Заниматься с ним было — наслаждение. От него я узнал много того попутного, чем оперяется любое знание. Это было блистательное сочетание схемы и фактуры, моя мечта: железная схема и вольная фактура!

Он поразительно чувствовал стихи. И древние, и современные. Он отучил нас читать «смысл» («смысл читают плохие актеры») и научил слушать просодию, смыслы же — только через нее.

Он усадил нас за «Начальную русскую летопись», и с его легкой руки я просиживал дни в Исторической библиотеке за Буслаевым.

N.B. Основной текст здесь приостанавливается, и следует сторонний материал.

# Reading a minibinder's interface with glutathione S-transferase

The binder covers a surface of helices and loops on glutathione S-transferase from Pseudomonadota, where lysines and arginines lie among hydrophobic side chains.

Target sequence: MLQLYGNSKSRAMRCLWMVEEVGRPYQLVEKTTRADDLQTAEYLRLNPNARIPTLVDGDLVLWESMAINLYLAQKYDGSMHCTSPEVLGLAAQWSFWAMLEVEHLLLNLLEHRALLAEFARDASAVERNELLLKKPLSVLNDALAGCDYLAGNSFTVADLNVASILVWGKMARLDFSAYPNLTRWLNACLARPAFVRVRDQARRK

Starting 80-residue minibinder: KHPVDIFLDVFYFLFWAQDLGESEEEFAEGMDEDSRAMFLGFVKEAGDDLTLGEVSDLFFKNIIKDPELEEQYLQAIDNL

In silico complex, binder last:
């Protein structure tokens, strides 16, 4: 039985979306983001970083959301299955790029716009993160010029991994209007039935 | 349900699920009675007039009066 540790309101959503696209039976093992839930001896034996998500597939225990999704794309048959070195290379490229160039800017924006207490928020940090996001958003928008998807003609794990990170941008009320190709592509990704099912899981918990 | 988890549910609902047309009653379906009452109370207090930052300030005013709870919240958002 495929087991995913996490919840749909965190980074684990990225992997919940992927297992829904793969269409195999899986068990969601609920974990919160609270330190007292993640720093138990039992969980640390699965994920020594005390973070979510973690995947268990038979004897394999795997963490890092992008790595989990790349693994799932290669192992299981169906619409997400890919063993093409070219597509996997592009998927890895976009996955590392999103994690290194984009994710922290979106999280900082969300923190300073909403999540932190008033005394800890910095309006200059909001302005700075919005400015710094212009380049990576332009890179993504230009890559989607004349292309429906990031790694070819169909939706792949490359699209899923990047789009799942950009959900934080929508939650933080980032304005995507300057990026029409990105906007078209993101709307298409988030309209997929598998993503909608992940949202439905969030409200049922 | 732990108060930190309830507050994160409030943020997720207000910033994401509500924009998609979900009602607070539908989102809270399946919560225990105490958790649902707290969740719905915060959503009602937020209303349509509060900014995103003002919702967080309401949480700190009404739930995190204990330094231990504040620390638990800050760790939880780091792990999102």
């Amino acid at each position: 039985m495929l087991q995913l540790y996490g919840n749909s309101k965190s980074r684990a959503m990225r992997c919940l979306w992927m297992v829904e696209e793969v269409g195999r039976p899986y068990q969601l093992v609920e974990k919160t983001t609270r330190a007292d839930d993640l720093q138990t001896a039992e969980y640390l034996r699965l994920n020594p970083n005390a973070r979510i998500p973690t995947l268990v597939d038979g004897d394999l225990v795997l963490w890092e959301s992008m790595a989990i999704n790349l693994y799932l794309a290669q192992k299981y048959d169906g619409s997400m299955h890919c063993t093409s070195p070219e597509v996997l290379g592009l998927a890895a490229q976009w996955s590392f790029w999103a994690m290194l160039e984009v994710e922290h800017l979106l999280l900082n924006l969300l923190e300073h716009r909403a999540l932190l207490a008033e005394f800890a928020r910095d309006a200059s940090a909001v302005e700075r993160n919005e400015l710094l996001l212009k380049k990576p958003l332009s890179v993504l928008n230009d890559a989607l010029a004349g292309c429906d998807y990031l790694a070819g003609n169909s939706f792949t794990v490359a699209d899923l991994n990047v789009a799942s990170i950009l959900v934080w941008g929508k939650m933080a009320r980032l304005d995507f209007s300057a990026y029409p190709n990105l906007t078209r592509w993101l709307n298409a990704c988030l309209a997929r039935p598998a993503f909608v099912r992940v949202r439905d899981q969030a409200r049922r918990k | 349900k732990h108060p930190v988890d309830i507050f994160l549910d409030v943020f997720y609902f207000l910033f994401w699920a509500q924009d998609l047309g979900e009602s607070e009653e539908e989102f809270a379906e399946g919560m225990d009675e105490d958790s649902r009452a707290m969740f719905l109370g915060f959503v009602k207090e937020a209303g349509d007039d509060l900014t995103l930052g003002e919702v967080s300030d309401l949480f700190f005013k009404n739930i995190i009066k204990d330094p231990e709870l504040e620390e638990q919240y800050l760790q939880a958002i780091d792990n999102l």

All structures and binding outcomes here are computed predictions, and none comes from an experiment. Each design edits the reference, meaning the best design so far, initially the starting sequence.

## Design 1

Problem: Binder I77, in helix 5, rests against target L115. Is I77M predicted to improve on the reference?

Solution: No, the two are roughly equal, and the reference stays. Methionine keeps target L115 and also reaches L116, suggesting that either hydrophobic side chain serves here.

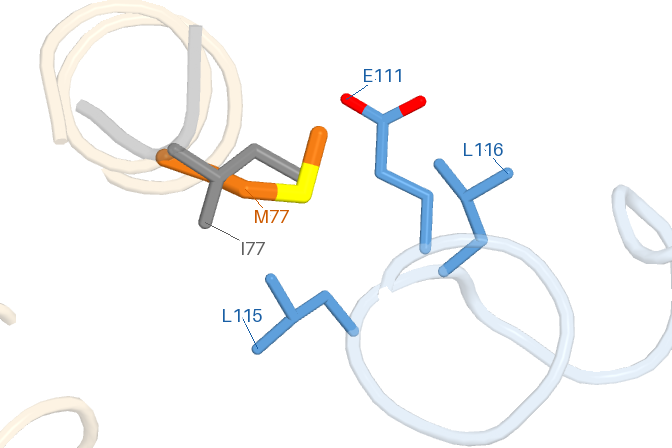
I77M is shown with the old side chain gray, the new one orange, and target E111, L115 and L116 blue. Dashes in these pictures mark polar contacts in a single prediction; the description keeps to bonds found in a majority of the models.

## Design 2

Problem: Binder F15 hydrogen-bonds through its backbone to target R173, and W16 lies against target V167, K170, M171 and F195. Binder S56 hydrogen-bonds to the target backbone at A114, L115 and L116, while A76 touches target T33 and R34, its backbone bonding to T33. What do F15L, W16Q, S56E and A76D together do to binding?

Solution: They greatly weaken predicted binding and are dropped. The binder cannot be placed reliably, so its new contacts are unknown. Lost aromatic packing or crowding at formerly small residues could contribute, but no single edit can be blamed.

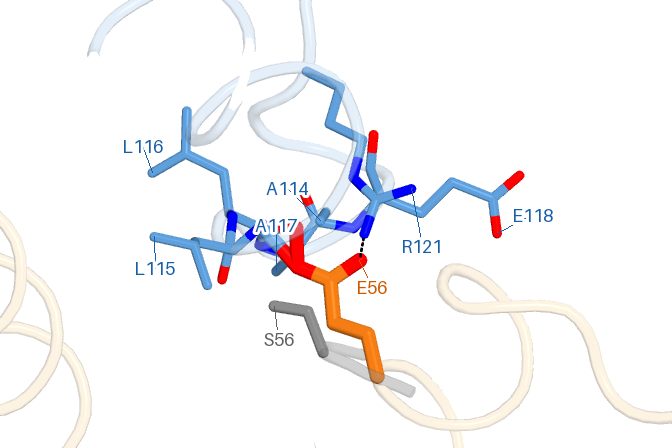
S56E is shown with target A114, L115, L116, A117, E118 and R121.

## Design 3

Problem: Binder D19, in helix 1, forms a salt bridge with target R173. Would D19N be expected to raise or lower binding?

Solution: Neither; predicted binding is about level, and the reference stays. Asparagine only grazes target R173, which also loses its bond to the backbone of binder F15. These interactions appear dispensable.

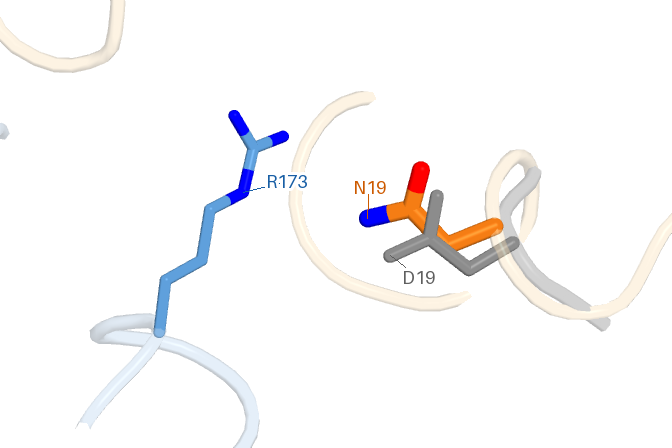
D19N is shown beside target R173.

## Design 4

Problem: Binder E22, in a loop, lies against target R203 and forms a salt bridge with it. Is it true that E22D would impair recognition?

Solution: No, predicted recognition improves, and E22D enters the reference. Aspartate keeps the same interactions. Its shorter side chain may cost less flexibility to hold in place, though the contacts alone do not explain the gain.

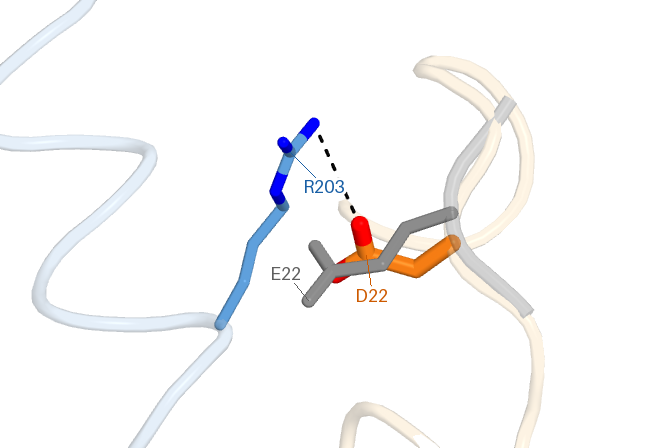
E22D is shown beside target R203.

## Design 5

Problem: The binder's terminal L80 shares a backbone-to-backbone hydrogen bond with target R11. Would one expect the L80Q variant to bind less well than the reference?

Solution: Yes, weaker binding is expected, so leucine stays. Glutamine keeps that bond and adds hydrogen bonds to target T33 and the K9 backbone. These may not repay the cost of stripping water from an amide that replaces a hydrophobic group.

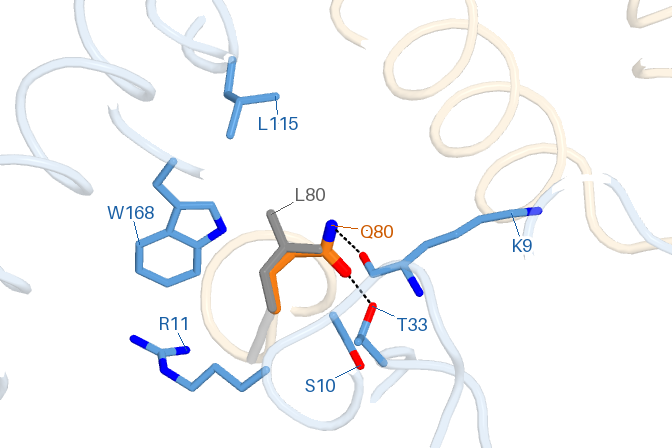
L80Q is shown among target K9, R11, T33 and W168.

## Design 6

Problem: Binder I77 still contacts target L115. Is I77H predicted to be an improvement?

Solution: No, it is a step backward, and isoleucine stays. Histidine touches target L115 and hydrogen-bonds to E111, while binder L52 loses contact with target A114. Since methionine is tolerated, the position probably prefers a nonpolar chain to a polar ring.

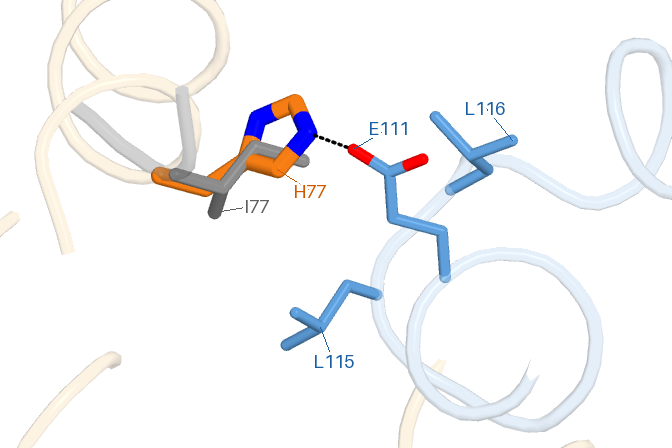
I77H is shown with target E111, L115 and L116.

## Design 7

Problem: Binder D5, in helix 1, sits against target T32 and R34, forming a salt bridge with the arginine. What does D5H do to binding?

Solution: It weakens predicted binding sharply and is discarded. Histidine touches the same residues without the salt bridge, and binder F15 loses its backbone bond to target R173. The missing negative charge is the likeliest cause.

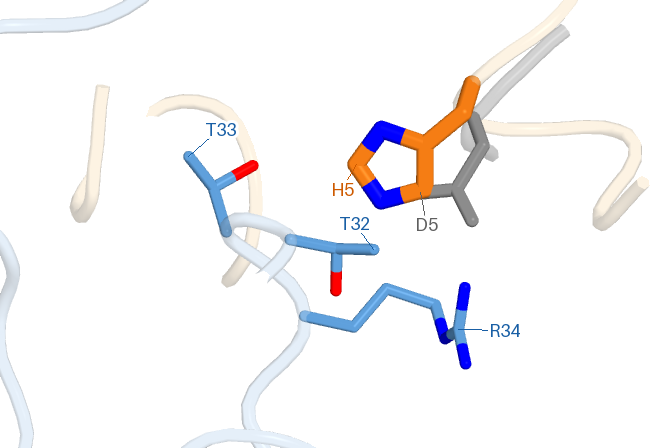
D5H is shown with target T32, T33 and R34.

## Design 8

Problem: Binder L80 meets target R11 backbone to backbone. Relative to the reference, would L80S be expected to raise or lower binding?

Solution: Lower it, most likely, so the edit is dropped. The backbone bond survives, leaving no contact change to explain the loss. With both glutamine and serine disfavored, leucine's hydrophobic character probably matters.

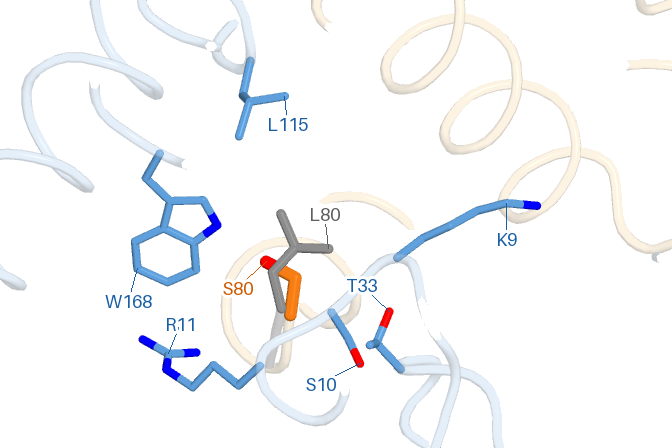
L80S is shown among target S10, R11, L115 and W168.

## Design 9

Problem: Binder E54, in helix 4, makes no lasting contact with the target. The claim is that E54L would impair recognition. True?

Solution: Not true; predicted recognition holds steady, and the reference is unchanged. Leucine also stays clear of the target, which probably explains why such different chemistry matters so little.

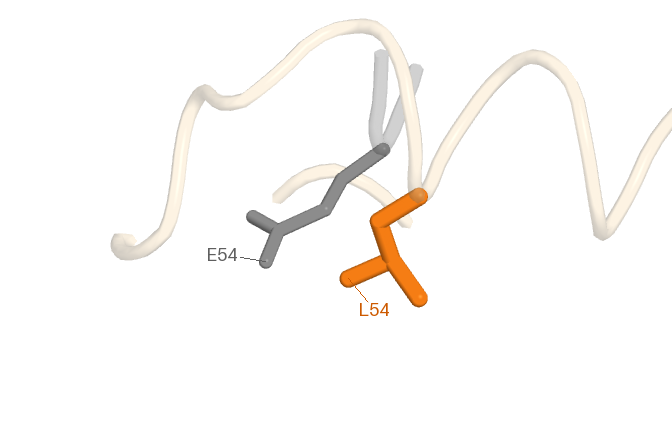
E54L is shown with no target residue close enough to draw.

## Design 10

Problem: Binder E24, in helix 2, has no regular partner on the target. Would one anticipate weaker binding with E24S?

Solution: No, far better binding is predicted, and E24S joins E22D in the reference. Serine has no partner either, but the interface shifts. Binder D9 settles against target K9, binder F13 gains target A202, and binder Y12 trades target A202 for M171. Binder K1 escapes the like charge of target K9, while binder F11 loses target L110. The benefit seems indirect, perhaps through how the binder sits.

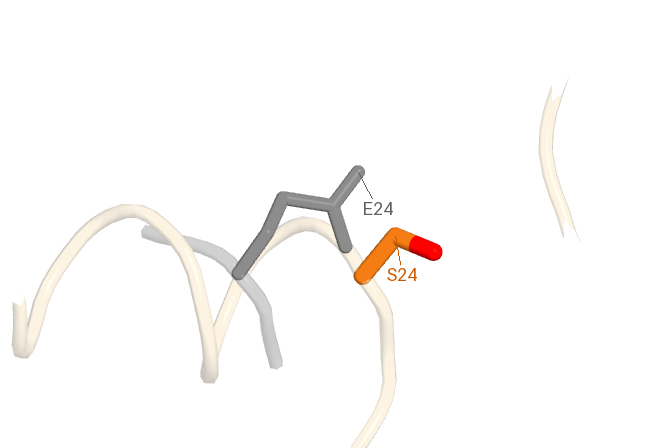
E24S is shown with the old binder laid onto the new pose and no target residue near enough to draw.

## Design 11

И наконец… он сказал мне при расставании, когда на втором курсе я записался в семинар по современной советской литературе:

— Вы делаете ошибку. Настоящим филологом можно стать только тут, на нашей кафедре.

Я опустил голову:

— Мне хотелось бы заниматься современностью…

— Вольному воля, — ответил он в своей насмешливой интонации. И прибавил, поняв мои мысли: — Литературной критикой хотите заниматься? Похвальное намерение. Но там Вас этому не научат.

— А где… научат? — проговорил я, пряча глаза.

— Где? Встречный вопрос: кто самый лучший критик в истории русской литературы, включая, конечно, и советскую?

— Писарев! — выпалил я, оправившись от оцепенения.

— Типичный ответ девятиклассника… Лучший критик — Чернышевский. Если говорить о литературной критике в собственном смысле слова, а не о попутных занятиях, иногда очень важных.

— Николай Иванович, — пробормотал я неуверенно, — Вы позволите мне… приходить к Вам… и… общаться? Мне там… в советской литературе… будет не хватать Буслаева, Нестора и… да… и Чернышевского.

Не помню, сказал ли он мне: «Я в Вас верю». Кажется, нет. (Это мне три года спустя весьма отчетливо сказал Лев Якименко.) Но от прощания с Либаном осталось именно это сложное чувство: сожаление и вера.

Четыре года спустя судьба дала случай убедиться в его отношении ко мне. Последующие редкие и лестные для меня разговоры (в частности о «Лесковском ожерелье») с уже совершенно седым учителем — я оставляю «за рамками кадра», а о том, что было «на краю рамки» — в 1956 году, — скажу.